Here's some of the data from the latest report from Developer Economics, the independent developer research program powered by SlashData, which just released the 20th edition of the State of the Developer Nation. In it they tell us about the results of their surveys between November 2020 and February 2021 and the key trends of the moment in the world of programming.
It is estimated that there are more than 24 million active developers in the world
The 20th edition of Developer Economics reached more than 19,000 respondents from 155 countries around the worldincluding major application development and machine learning hotspots such as the US, China, India, Israel, the UK, and Russia, extending into Kenya, Brazil, and Jordan.
The online survey was translated into eight languages other than English: Simplified Chinese, Traditional Chinese, Spanish, Portuguese, Vietnamese, Russian, Japanese, and Korean, and respondents ranged from under 18 to over 55. 79% were male , 20% women and the rest did not specify gender.
Among the most interesting data that were obtained we have:
- They estimate that by the first quarter of 2021 there are some 24.3 million active developers worldwide.
- Since it surpassed Java in popularity in early 2020, Python it has remained the second most adopted language with just over 10M users.
- Google's preferred language for Android development, Kotlin, has more than doubled since the end of 2017.
- Rust and Lua They were the two communities that grew the most in the last 12 months.
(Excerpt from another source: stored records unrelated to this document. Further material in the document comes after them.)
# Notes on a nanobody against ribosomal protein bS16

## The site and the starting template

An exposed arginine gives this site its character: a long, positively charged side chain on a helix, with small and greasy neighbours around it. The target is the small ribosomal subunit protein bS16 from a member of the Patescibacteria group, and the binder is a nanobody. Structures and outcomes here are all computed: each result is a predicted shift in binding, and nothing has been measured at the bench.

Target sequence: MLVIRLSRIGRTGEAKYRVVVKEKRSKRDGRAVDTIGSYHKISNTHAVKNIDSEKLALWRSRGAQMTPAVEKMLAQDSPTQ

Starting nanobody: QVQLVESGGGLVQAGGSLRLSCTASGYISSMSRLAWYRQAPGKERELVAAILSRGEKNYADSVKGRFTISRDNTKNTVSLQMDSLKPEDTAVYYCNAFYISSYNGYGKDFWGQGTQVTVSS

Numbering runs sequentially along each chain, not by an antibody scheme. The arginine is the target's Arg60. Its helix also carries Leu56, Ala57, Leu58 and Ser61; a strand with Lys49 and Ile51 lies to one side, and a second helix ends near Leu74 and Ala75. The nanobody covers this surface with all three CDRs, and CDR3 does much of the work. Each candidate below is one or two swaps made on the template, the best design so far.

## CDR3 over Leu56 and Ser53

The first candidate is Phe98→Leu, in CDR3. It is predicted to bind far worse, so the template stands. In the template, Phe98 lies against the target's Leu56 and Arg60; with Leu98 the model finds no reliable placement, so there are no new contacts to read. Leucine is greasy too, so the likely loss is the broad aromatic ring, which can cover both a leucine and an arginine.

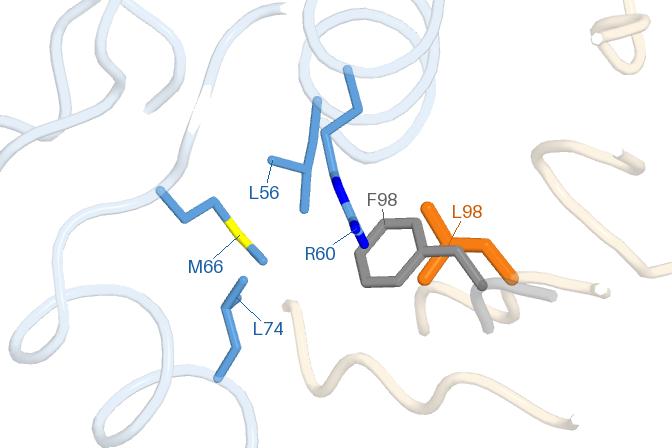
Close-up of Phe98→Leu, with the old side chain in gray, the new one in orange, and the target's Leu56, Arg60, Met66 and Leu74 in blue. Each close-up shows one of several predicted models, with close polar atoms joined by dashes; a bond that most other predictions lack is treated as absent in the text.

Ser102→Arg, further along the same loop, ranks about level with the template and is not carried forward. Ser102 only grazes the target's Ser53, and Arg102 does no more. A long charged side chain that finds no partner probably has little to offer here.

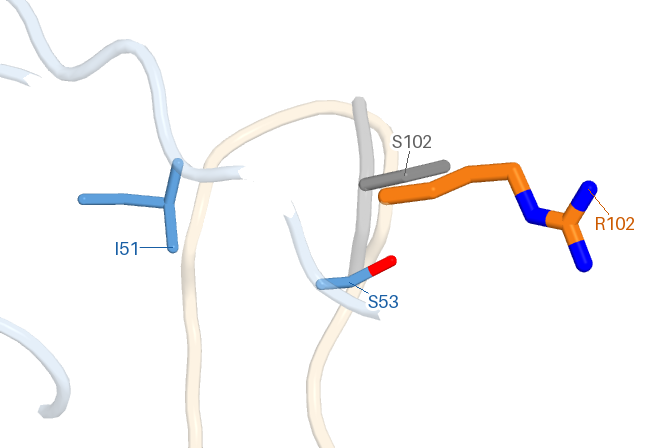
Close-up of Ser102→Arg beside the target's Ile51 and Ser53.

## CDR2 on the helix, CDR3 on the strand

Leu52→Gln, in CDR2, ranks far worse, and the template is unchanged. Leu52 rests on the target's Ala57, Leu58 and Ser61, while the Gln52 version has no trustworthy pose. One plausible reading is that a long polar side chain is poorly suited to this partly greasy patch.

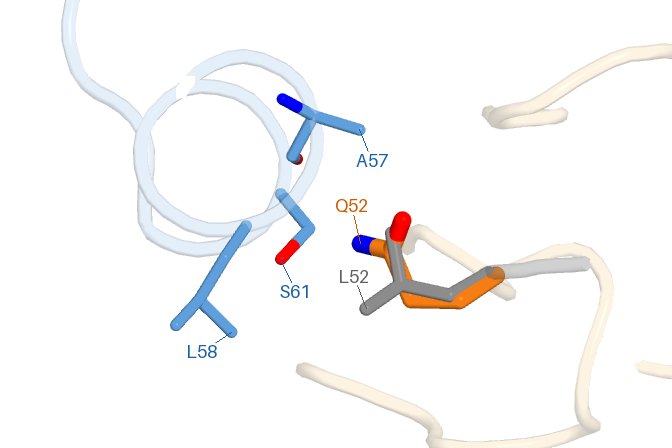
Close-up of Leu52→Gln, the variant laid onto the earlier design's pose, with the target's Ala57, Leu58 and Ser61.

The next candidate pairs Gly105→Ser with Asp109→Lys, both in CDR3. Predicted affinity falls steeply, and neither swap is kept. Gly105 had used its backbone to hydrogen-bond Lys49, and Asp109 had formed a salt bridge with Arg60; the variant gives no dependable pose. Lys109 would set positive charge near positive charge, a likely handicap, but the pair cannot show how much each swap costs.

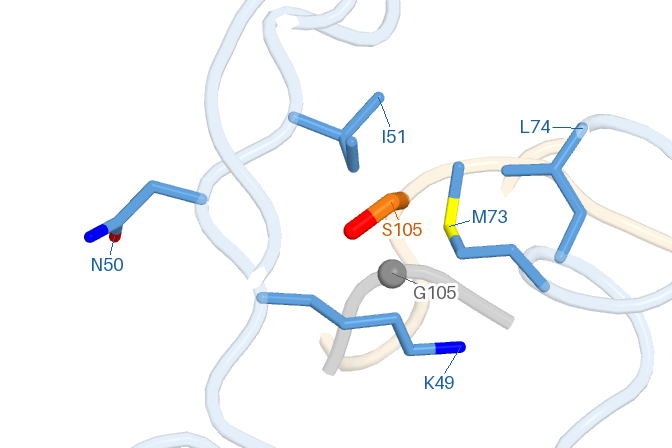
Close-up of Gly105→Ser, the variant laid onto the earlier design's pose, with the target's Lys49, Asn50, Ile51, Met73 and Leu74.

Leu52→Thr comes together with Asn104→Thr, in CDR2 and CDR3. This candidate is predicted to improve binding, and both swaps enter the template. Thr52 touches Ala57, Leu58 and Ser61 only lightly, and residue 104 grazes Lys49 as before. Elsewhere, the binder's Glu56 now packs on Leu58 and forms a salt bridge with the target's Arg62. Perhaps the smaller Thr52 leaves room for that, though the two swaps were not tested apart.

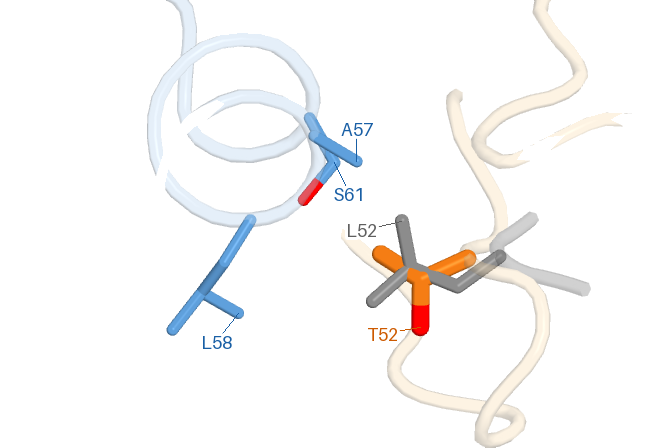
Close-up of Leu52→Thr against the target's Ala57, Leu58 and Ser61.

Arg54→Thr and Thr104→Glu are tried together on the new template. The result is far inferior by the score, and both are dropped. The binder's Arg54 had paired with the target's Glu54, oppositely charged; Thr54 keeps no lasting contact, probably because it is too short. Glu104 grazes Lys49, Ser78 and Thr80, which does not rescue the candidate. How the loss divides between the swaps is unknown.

They are still niche languages, though, with smaller communities of just over a million programmers each.
- Java It remains the cornerstone of the mobile application ecosystem (Android) and one of the most important general-purpose languages. Since the end of 2017 almost 2.5 million developers have joined the Java community which already has 9.4 million.
The report also talks about emerging technologies, the fields of machine learning, artificial intelligence and data science, and even interviewed developers about the effects of the pandemic on their workflows and learning. If you want to read it in full, you can access its 48 pages from this link.